* [SOURCE DATA]
──────────────────────────────

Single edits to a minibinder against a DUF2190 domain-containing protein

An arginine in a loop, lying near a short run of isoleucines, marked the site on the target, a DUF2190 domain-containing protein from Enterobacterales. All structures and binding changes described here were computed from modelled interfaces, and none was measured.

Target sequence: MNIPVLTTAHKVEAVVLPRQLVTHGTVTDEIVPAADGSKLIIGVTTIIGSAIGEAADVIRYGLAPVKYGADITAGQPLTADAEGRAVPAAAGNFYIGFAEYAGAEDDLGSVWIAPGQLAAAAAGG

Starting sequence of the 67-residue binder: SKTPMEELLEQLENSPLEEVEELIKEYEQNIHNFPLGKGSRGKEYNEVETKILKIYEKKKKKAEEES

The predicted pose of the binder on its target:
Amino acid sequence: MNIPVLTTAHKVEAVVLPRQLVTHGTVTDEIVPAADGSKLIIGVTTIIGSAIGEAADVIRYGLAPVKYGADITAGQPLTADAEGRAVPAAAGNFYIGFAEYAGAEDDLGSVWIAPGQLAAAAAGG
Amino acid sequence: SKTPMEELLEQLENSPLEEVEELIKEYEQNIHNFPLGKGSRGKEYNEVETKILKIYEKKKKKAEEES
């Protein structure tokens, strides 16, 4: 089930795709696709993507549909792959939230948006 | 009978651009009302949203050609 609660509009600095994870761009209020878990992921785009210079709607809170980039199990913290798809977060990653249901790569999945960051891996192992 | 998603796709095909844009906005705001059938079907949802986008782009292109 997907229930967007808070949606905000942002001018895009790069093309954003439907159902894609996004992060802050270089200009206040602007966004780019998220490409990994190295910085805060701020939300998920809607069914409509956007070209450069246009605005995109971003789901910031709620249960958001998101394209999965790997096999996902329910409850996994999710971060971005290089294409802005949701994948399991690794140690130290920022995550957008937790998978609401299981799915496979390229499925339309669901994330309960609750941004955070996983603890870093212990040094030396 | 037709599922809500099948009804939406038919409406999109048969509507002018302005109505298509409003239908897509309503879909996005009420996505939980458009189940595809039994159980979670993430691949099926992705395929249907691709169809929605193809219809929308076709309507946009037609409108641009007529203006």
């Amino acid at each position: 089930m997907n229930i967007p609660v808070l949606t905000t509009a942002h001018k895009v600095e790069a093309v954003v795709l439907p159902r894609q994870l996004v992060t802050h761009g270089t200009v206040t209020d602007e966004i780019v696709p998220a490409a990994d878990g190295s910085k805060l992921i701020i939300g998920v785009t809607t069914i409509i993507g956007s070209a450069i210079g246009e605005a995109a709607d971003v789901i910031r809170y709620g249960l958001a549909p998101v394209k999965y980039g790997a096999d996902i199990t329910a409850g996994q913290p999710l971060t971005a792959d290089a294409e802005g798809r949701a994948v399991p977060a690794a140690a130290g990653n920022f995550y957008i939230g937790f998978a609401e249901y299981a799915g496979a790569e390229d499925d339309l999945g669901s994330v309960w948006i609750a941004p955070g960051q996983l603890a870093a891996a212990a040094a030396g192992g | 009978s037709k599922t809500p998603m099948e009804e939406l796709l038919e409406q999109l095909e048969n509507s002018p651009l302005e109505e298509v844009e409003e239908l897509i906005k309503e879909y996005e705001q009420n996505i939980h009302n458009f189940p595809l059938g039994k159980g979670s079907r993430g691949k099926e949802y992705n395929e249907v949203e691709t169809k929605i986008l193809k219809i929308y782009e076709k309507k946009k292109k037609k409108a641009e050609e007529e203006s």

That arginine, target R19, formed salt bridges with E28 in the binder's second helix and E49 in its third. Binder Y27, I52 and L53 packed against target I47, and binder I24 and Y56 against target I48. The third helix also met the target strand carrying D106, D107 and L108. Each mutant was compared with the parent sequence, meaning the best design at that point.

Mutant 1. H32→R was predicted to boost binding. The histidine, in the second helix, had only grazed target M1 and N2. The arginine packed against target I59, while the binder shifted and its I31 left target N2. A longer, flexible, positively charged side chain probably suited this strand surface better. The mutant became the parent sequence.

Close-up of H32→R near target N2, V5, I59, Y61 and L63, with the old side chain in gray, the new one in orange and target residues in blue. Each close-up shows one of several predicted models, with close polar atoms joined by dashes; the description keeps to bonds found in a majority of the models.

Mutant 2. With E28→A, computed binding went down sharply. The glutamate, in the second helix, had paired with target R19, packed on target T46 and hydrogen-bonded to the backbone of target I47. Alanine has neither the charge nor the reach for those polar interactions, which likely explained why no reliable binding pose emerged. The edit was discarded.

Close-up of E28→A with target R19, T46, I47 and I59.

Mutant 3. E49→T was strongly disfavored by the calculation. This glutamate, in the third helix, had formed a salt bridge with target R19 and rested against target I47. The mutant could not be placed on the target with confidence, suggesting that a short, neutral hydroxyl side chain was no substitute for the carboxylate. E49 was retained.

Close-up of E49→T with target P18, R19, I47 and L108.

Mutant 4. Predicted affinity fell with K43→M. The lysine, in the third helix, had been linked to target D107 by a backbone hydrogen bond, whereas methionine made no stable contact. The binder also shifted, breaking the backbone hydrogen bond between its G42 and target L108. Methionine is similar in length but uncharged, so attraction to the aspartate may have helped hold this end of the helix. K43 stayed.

──────────────────────────────

* [WHAT IS REQUIRED] Select all lines in the listing above where the word "domain" appears, and show them.

* [OUTPUT OF THE TASK]
Single edits to a minibinder against a DUF2190 domain-containing protein
An arginine in a loop, lying near a short run of isoleucines, marked the site on the target, a DUF2190 domain-containing protein from Enterobacterales. All structures and binding changes described here were computed from modelled interfaces, and none was measured.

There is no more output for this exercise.